Night Mode Portraits originally relied on the LiDAR scanner to combine long-exposure capture with depth mapping, allowing users to take portrait shots with background blur even in poor lighting conditions. The feature was supported across the iPhone 12 Pro to the iPhone 16 Pro, offering a way to salvage social photos in dim bars, at concerts, or during holiday gatherings. With the iPhone 17 Pro and 17 Pro Max, however, those capabilities no longer trigger. The phone neither activates Night Mode in Portrait mode nor records the depth data needed to add blur afterward. Side-by-side tests from users show that older devices running the same software can still perform the task while the new models cannot, confirming that the change is intentional rather than a launch bug.

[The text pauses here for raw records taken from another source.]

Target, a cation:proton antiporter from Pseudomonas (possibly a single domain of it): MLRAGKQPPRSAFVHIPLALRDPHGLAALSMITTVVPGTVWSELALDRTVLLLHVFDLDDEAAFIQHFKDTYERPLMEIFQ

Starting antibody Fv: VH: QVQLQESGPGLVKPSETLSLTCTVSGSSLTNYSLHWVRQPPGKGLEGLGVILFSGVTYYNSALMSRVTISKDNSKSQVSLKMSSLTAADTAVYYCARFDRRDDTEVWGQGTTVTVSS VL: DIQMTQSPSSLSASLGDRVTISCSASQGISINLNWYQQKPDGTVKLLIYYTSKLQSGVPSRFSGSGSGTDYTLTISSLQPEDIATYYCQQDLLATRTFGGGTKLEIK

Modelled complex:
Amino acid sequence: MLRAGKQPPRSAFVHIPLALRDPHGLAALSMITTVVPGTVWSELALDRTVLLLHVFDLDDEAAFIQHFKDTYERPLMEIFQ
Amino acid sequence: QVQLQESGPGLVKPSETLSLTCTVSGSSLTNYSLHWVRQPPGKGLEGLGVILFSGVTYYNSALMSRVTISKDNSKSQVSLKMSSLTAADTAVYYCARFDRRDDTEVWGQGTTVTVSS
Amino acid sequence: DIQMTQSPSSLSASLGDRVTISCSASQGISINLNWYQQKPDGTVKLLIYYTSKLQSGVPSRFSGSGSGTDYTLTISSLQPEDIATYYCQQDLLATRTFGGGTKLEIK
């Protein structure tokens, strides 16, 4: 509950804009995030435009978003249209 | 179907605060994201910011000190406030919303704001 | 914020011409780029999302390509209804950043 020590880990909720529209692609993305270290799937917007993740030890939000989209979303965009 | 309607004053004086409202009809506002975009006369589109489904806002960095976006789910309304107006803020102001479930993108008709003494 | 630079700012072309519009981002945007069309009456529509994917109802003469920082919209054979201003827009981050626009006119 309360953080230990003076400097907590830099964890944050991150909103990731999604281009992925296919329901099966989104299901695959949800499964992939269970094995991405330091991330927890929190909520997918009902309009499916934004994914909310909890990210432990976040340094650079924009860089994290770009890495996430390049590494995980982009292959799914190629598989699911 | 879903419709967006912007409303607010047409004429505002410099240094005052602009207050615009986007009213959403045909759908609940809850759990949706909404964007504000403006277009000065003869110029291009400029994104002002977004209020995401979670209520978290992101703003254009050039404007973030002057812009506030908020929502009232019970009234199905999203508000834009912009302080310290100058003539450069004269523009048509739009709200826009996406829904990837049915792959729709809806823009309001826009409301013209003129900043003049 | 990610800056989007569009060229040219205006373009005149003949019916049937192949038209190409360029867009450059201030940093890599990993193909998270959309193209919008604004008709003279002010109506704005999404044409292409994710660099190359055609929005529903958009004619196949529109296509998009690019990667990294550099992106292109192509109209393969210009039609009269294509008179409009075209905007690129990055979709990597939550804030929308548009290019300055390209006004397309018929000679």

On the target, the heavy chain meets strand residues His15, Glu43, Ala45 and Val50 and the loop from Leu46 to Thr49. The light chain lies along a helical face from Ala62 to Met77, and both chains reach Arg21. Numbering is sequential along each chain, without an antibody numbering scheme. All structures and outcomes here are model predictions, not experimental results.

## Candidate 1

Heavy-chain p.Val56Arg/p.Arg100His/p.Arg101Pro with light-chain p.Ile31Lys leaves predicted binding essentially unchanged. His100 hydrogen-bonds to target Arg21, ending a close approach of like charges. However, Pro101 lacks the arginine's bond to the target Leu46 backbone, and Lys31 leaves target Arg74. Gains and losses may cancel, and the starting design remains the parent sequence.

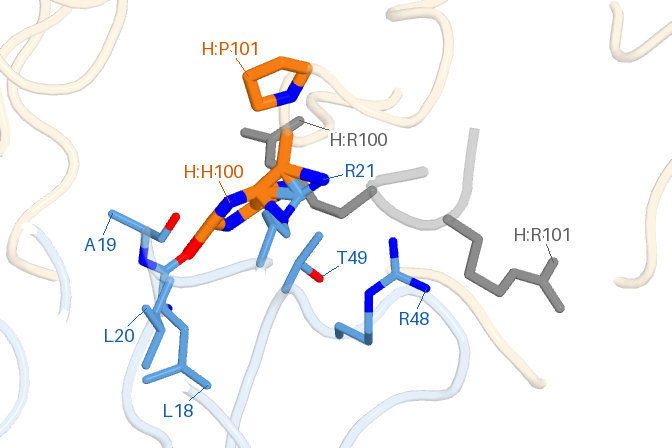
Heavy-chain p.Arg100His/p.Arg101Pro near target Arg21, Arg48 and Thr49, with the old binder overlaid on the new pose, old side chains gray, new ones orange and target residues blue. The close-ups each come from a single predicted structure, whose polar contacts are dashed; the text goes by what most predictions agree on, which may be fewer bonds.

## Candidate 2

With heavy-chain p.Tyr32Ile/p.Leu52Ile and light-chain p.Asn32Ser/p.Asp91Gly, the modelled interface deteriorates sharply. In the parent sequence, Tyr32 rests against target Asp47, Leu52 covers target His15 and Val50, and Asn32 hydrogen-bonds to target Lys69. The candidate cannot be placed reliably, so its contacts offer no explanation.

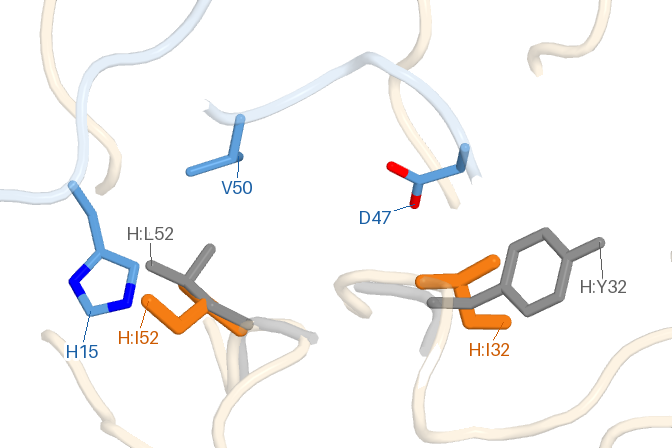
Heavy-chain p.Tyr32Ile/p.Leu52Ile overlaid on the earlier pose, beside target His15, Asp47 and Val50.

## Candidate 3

Apple has not provided an explanation, leaving users to speculate on why the feature was removed. There are practical reasons that may have contributed. Night Mode’s long exposures often introduce motion blur when subjects move even slightly — a common issue in low-light portraits. Combining Night Mode with synthetic bokeh also tended to produce softer images with visible grain. And because Night Mode Portraits were limited to 12MP output, the feature ran counter to Apple’s current push for higher-resolution 24MP portrait images on the 17 Pro series. These technical constraints may have led Apple to judge the results as inconsistent, but removing the option without notice has understandably frustrated users who relied on the feature for certain types of photography.
The decision also signals a broader shift in how Apple is balancing resolution, processing pipelines, and low-light imaging. The 17 Pro’s camera system prioritises higher-resolution output and improved detail, and Apple may be focusing on maintaining that standard across all modes rather than supporting combinations that introduce visible compromises. Still, the lack of transparency leaves room for criticism, particularly for those who upgraded expecting the same or better low-light portrait performance.
Apple has not indicated whether Night Mode Portraits might return in a future software update. The company has reversed course on camera adjustments before, but for now, iPhone 17 Pro users must choose between a brighter exposure or background blur when shooting in the dark. Until Apple addresses the change or adapts the imaging pipeline, capturing portraits in low light will require different expectations — and possibly different shooting habits.